My Hunt for Home

 

 

 

 

 

Adoption competent mental health services are responsive to the unique needs of children, youth, and families who have experienced the child welfare system. It is a comprehensive approach that addresses the common core issues children, youth, and families experience as they navigate separation, loss, and trauma. Many young people who have been adopted, entered a guardianship, or experienced foster care, struggle to integrate their experiences into their identity. Having access to a clinician who understands what they have gone through can make all the difference. Rachel shares what it meant to her.

My Hunt for Home

Rachel Shifaraw

 

A self-proclaimed lifelong “wanderer,” I have always been searching for a place that feels like home. A place where I feel free to be my most authentic self…a place where my questions are answered & my voice is not only heard but more importantly, understood.

 

Shortly after I was adopted, my parents converted me to Judaism.

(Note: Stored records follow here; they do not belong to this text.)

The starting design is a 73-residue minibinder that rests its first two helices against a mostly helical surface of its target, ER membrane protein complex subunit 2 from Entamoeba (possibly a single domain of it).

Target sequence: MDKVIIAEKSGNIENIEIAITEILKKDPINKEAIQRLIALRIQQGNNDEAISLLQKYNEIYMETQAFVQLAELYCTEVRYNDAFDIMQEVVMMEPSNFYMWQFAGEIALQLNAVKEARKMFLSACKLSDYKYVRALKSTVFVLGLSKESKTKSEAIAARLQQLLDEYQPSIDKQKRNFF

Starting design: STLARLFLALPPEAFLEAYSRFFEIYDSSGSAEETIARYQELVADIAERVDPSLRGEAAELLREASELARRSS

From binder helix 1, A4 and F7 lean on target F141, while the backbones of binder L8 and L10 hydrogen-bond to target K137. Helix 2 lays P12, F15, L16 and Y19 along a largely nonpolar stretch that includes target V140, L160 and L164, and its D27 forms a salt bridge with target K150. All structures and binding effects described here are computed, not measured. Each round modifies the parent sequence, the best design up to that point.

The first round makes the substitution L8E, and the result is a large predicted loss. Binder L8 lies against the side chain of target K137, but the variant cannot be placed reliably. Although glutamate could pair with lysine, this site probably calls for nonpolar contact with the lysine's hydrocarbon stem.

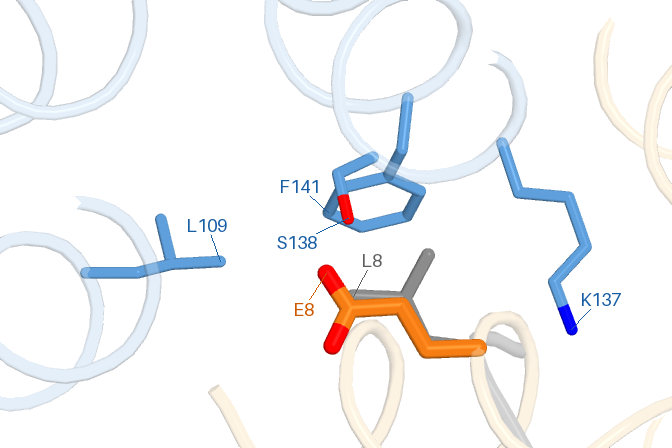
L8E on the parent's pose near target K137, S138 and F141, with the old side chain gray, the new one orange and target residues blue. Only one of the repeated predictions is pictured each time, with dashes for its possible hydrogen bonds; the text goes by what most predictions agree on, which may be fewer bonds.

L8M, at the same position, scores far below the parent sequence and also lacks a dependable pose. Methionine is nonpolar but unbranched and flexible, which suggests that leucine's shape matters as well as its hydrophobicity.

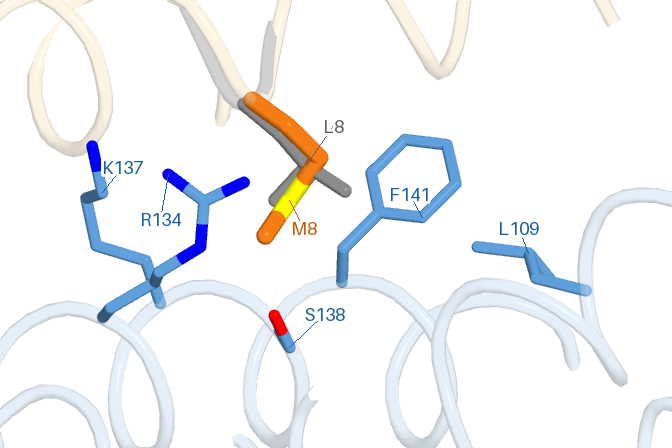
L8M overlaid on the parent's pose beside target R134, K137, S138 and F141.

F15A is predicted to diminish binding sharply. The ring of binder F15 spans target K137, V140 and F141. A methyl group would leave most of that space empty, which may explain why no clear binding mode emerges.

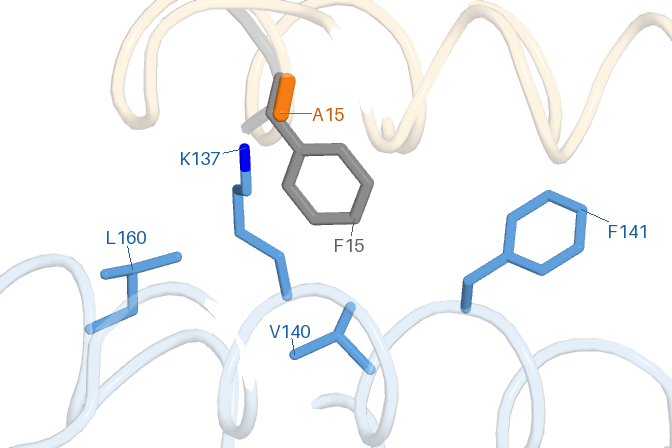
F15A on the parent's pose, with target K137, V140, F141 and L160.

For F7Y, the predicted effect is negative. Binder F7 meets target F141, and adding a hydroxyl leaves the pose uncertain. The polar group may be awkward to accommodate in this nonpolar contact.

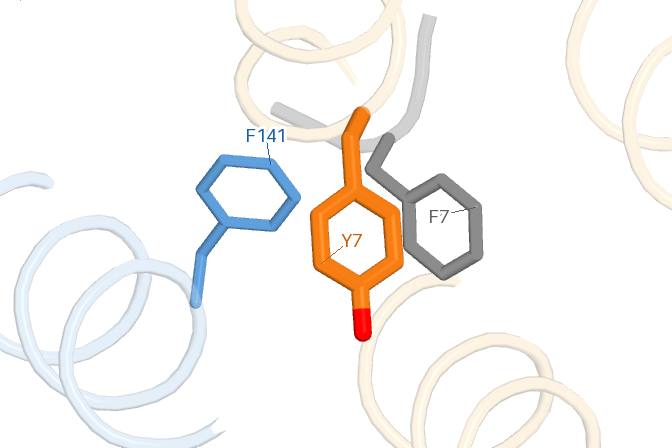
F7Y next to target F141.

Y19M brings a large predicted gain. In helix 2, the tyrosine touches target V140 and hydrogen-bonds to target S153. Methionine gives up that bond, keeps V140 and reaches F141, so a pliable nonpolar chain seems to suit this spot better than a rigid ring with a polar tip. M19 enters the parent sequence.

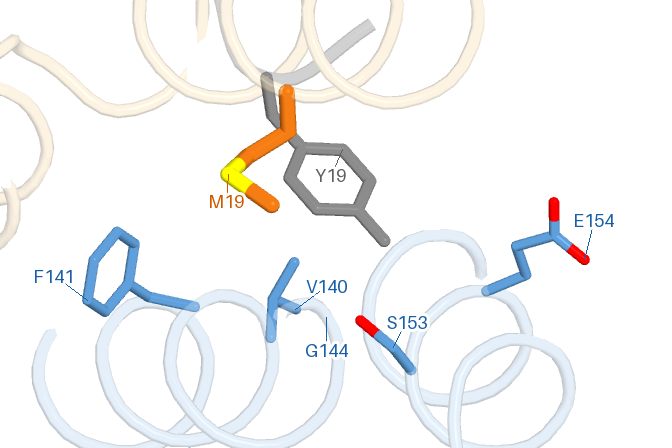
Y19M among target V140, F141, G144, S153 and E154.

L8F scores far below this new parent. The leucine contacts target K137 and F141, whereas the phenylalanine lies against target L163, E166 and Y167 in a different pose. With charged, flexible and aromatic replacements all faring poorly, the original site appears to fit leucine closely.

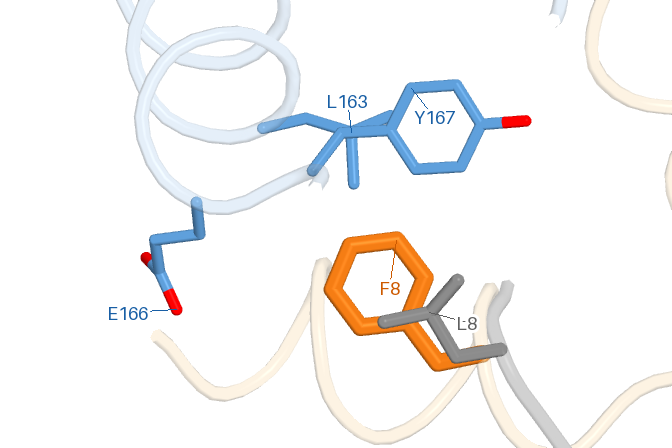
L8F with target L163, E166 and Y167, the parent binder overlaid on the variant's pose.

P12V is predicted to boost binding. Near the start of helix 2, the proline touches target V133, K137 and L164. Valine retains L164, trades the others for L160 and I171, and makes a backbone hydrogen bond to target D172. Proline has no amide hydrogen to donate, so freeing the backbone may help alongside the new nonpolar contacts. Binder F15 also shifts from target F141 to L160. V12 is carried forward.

As a little girl growing up, I thought I would find “home” on the cobblestone streets of Jerusalem. I was hopeful that my sense of community & belonging would rest in my religion, as it seems to do for so many…only to be let down when it did not for me.

 

As the years blew by, I continued searching for this missing piece of myself. I had become an adult, with children of my own & was convinced the void within my soul sat in the hands of my biological mother. I traveled back to the city of Santiago, Chile, where my story first started. I remember running into the arms of my first mom, expecting all my adoption aches to finally disappear but was deeply disappointed when I left weeks later, STILL feeling empty-handed.

 

I came to The Center for Adoption Support & Education (C.A.S.E.) when I was 33 years old. I had poured my heart out into writing a piece on how “different” I felt throughout adolescence as an adoptee. For the past 7 years, I spent time learning about adoption competency & discovering how critical it is to have adoption competent professionals managing the psychological components of the adopted mind. I have come to develop & understand parts of myself that once seemed unexplainable to everybody…even other mental health professionals. I have been able to progress at piecing together my personal puzzle after always feeling like it was irreparably fractured because I am finally surrounded by clinicians who are specialized in helping adopted people, just like me. Best of all, I do not feel “different” when I am amongst my C.A.S.E. community. After decades of searching, I finally feel like I have a place to call home.